(Data entries)
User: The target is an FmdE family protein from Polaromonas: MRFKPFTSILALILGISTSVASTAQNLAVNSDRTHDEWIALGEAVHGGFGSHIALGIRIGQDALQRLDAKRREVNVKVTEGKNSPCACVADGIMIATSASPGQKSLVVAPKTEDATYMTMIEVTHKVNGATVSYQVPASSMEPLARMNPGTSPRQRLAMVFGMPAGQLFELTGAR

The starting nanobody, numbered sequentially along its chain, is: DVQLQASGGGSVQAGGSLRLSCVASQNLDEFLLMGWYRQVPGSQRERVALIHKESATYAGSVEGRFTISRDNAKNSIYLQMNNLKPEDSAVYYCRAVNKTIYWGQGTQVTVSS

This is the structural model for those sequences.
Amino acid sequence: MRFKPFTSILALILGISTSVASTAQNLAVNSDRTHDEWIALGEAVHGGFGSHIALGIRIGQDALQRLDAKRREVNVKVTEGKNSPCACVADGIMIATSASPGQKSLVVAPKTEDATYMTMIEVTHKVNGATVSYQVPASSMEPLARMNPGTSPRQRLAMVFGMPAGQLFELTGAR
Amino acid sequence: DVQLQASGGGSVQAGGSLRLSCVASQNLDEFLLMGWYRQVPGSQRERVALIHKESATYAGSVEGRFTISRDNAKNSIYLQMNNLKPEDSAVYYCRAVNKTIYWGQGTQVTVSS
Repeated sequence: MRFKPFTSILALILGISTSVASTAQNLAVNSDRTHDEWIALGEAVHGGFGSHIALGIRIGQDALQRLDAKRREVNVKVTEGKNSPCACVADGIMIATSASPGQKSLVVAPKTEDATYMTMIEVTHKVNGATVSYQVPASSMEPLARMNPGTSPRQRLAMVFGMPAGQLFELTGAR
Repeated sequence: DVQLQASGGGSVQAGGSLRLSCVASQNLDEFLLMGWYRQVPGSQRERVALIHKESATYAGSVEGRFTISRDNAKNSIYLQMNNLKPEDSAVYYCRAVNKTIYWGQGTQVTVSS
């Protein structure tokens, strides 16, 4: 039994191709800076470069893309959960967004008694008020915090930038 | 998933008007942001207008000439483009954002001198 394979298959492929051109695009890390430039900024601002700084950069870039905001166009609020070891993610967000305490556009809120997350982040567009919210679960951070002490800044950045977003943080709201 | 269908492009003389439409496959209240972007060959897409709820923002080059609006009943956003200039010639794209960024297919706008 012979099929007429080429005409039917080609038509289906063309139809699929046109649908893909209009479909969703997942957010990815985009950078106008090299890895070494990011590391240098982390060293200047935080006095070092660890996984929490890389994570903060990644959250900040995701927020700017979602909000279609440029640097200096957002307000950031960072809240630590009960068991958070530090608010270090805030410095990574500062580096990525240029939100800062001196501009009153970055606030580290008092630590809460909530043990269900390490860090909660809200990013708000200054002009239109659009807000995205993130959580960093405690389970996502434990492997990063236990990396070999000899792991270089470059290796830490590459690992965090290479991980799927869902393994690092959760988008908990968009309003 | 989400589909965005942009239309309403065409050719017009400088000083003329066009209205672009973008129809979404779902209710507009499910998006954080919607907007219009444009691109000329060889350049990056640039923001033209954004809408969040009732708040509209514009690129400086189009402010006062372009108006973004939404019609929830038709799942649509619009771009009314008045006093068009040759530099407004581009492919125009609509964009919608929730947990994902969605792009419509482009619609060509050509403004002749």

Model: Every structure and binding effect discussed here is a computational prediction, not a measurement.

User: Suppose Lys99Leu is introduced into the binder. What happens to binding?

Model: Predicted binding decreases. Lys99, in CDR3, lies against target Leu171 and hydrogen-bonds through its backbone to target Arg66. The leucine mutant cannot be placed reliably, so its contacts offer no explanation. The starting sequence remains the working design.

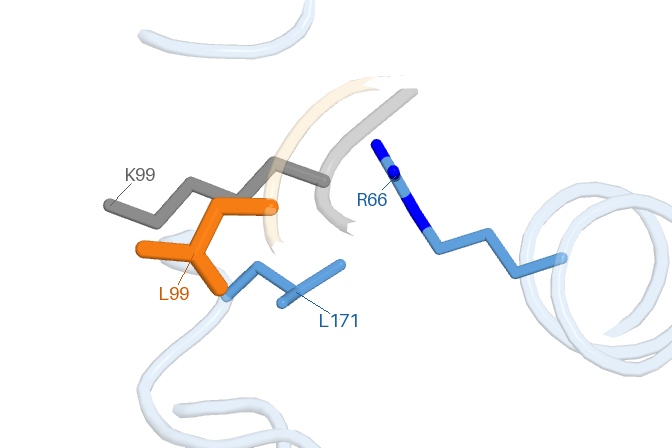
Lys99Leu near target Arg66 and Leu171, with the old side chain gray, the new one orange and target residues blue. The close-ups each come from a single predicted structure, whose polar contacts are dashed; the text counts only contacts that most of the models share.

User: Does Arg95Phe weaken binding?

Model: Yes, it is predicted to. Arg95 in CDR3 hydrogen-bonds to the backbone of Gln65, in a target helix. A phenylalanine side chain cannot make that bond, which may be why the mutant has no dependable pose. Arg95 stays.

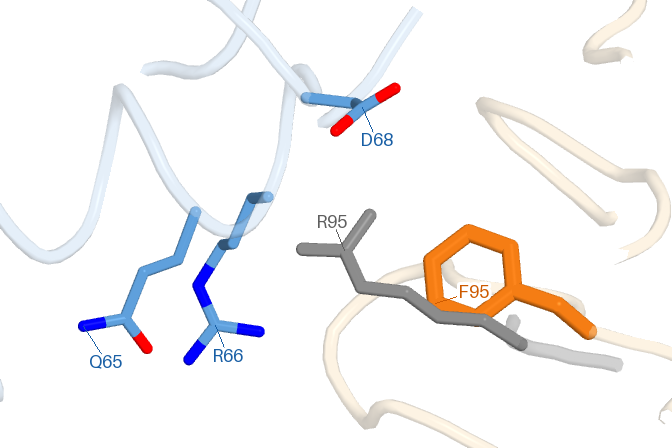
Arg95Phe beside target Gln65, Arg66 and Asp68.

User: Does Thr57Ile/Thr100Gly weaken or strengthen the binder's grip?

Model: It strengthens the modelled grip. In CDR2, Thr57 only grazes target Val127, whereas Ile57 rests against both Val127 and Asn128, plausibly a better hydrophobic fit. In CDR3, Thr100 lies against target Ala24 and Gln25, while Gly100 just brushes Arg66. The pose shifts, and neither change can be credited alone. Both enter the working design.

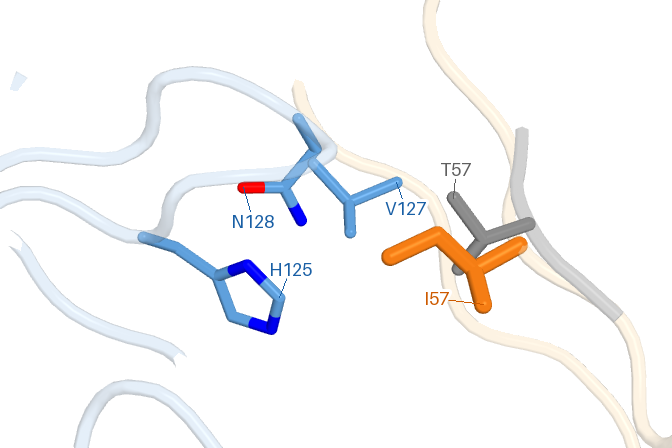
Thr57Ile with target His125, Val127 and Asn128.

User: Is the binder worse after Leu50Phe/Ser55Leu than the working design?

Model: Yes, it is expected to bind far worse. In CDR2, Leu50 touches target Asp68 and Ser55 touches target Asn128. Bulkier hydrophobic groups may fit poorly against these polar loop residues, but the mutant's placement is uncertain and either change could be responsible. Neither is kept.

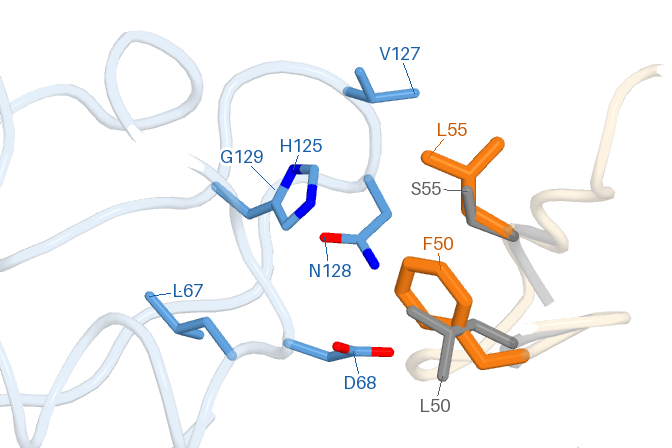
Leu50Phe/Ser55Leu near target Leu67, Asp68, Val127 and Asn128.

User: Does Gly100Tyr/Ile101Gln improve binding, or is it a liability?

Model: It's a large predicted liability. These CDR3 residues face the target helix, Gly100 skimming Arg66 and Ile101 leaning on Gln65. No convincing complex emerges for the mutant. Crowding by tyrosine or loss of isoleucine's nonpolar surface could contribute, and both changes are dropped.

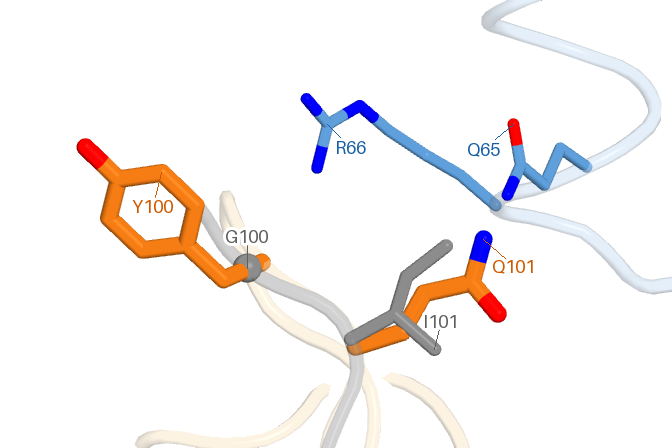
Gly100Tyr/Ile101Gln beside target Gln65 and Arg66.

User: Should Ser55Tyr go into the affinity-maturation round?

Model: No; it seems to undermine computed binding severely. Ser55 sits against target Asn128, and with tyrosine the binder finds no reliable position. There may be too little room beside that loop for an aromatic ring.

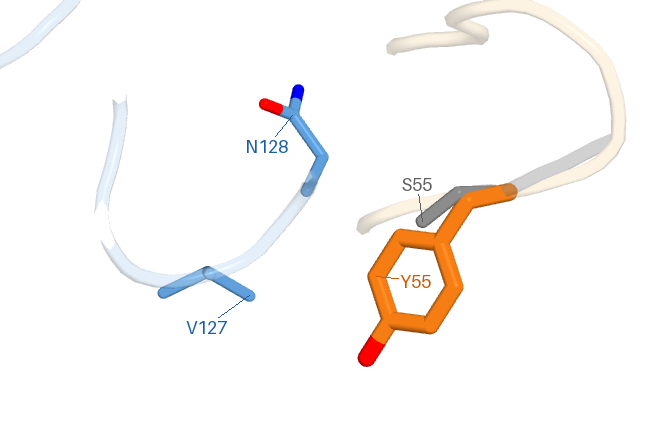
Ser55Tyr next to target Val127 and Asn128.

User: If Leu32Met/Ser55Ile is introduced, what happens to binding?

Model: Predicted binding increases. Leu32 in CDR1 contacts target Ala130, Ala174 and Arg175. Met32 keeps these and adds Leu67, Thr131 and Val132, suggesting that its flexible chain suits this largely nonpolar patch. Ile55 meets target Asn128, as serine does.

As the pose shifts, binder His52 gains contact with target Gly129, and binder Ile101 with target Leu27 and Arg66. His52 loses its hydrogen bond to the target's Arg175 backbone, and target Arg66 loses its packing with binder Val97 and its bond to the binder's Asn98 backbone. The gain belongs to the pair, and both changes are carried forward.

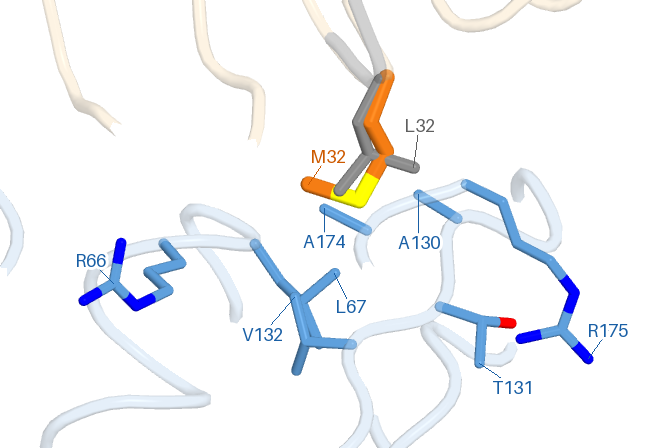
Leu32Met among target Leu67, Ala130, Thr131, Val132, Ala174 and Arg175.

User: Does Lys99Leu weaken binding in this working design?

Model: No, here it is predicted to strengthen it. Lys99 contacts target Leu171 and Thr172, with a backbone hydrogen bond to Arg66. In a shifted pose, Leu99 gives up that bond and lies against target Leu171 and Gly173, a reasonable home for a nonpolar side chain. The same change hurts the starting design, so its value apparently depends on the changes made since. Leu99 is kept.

- [Task to complete]:
The answer must consist of every line from the entries above that contains "binding".

- [Answer section]:
Model: Every structure and binding effect discussed here is a computational prediction, not a measurement.
User: Suppose Lys99Leu is introduced into the binder. What happens to binding?
Model: Predicted binding decreases. Lys99, in CDR3, lies against target Leu171 and hydrogen-bonds through its backbone to target Arg66. The leucine mutant cannot be placed reliably, so its contacts offer no explanation. The starting sequence remains the working design.
User: Does Arg95Phe weaken binding?
User: Does Gly100Tyr/Ile101Gln improve binding, or is it a liability?
Model: No; it seems to undermine computed binding severely. Ser55 sits against target Asn128, and with tyrosine the binder finds no reliable position. There may be too little room beside that loop for an aromatic ring.
User: If Leu32Met/Ser55Ile is introduced, what happens to binding?
Model: Predicted binding increases. Leu32 in CDR1 contacts target Ala130, Ala174 and Arg175. Met32 keeps these and adds Leu67, Thr131 and Val132, suggesting that its flexible chain suits this largely nonpolar patch. Ile55 meets target Asn128, as serine does.
User: Does Lys99Leu weaken binding in this working design?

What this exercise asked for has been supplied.